◆ **About this task**
Since pictures are not part of the copy, please output only the lines from the one with "## Step 8: R16K+P41R+K66E" through the end of the data below, exactly as written.

◆ **Items from a data source**
★ ★ ★

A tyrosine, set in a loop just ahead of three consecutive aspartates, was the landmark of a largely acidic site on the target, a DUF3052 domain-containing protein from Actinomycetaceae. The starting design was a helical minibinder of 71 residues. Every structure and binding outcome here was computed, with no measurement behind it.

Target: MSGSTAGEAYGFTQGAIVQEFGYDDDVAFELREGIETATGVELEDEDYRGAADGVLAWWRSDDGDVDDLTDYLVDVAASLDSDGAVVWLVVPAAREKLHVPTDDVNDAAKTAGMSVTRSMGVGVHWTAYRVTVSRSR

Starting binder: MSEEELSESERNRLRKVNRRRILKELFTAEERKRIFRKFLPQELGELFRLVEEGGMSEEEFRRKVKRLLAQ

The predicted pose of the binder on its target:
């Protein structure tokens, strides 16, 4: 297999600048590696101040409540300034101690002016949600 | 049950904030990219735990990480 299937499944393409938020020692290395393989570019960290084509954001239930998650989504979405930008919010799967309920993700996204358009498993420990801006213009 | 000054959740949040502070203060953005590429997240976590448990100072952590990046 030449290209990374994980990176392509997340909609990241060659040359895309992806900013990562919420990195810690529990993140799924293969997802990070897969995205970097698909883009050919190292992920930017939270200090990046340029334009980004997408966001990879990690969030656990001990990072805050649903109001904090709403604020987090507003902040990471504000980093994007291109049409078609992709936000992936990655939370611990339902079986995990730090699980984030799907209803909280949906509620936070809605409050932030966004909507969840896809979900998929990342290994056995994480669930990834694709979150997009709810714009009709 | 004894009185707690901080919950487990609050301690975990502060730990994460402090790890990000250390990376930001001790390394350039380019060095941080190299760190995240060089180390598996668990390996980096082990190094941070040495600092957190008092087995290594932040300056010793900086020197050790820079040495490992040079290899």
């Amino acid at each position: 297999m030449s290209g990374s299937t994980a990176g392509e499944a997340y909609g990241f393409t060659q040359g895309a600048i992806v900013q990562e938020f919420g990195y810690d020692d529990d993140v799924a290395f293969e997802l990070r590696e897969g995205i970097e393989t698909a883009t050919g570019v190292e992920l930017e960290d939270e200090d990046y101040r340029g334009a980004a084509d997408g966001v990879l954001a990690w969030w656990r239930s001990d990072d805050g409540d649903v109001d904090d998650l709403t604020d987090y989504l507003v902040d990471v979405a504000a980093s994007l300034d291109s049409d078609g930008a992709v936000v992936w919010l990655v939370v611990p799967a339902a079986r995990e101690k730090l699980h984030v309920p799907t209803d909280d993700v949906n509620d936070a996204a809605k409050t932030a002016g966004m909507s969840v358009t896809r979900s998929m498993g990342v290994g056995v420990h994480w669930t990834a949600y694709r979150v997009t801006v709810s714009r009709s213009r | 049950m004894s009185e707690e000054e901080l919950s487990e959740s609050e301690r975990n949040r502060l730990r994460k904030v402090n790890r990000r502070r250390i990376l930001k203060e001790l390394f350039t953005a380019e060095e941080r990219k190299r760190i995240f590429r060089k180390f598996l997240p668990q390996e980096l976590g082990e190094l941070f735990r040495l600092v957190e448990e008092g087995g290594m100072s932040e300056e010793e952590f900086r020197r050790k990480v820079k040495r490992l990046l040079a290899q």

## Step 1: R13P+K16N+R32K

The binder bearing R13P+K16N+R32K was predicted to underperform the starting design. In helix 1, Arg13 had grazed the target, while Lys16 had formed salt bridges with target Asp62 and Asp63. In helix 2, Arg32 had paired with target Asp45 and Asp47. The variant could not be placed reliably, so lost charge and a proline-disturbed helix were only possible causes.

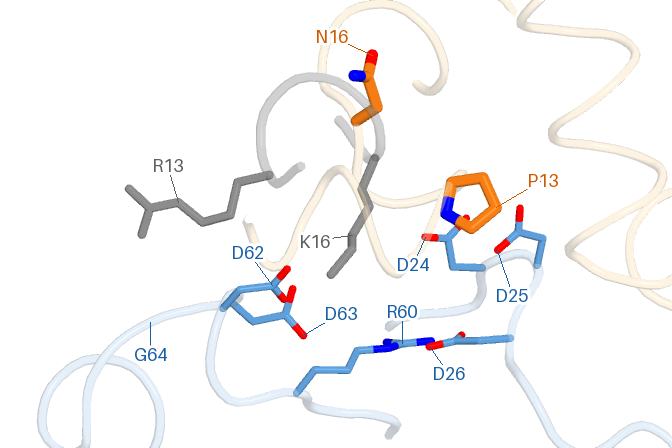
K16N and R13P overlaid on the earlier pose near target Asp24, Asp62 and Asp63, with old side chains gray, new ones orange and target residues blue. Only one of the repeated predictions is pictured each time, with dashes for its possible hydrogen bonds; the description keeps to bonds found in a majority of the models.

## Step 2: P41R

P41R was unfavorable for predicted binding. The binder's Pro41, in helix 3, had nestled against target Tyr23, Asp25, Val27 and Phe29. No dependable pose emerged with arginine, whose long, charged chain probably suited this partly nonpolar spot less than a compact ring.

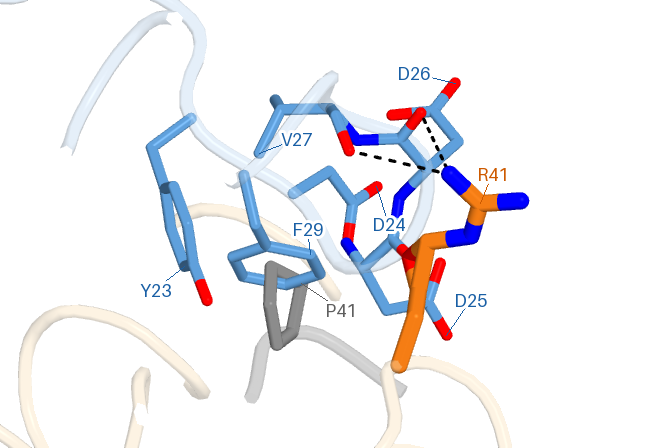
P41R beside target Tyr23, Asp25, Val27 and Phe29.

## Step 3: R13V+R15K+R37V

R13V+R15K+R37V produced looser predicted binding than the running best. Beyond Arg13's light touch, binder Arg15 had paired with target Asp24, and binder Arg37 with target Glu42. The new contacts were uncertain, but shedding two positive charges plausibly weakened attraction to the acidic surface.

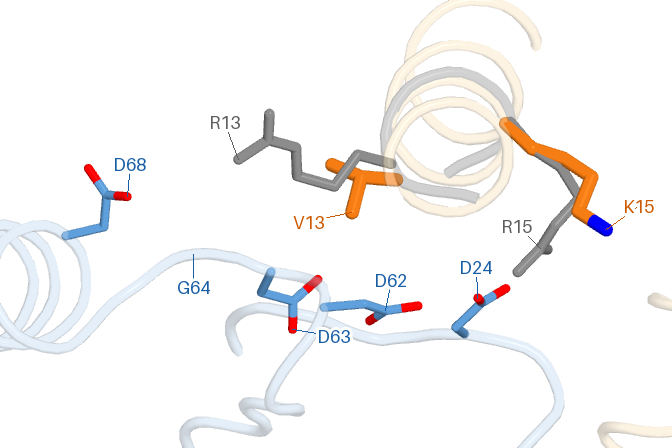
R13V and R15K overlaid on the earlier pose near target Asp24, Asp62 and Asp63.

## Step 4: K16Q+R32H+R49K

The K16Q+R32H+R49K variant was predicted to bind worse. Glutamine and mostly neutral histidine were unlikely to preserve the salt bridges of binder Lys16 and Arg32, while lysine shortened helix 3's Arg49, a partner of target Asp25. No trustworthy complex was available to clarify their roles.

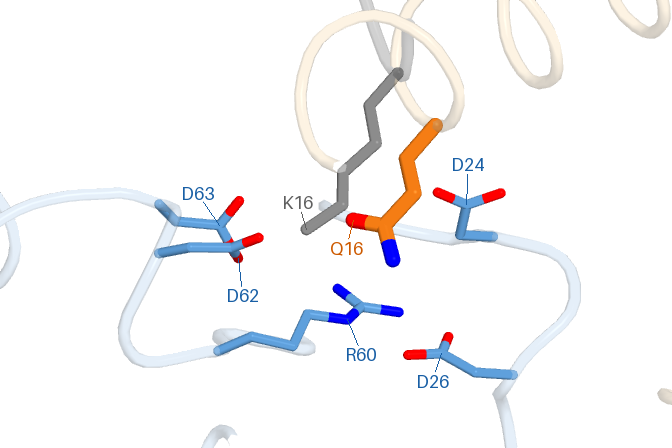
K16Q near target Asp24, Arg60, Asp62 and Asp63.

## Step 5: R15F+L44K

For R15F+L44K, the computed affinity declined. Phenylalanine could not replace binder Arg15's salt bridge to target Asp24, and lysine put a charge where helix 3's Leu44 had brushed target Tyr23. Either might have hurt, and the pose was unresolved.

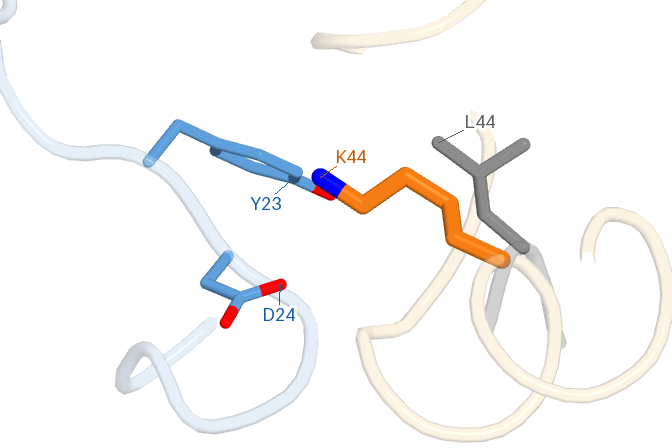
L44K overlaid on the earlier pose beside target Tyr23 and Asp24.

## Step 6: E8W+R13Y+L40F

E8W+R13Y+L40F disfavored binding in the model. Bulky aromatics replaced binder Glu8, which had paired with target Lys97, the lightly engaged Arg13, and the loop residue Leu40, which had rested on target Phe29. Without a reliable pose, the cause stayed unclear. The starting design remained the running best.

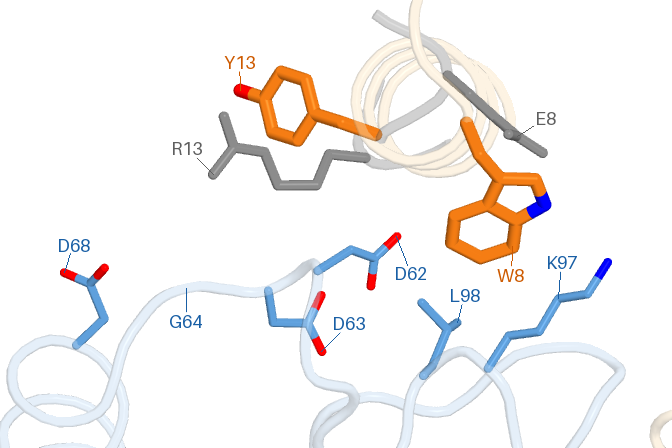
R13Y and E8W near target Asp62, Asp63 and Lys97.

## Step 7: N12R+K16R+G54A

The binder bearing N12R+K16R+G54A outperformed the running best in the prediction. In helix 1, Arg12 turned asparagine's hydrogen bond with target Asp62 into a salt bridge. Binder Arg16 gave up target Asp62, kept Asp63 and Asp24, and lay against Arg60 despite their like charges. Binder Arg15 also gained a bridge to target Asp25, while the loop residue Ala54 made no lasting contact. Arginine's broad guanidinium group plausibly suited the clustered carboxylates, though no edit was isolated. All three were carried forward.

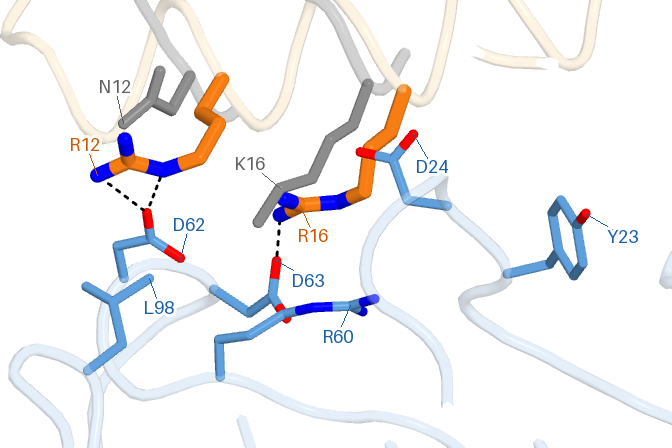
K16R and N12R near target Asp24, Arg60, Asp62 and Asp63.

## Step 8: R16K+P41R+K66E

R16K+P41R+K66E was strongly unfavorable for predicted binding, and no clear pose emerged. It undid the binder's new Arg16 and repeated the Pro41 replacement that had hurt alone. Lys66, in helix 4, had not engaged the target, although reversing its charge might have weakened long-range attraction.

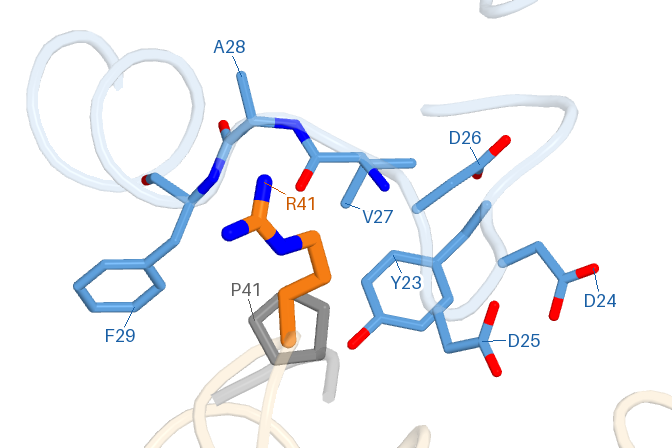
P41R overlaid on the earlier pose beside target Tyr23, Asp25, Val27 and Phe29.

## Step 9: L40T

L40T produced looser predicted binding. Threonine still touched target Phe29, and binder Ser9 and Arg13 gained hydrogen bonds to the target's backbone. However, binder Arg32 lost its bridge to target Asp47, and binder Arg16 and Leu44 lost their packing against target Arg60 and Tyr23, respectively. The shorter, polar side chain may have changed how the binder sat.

★ ★ ★

◆ **Written reply**
## Step 8: R16K+P41R+K66E

R16K+P41R+K66E was strongly unfavorable for predicted binding, and no clear pose emerged. It undid the binder's new Arg16 and repeated the Pro41 replacement that had hurt alone. Lys66, in helix 4, had not engaged the target, although reversing its charge might have weakened long-range attraction.

P41R overlaid on the earlier pose beside target Tyr23, Asp25, Val27 and Phe29.

## Step 9: L40T

L40T produced looser predicted binding. Threonine still touched target Phe29, and binder Ser9 and Arg13 gained hydrogen bonds to the target's backbone. However, binder Arg32 lost its bridge to target Asp47, and binder Arg16 and Leu44 lost their packing against target Arg60 and Tyr23, respectively. The shorter, polar side chain may have changed how the binder sat.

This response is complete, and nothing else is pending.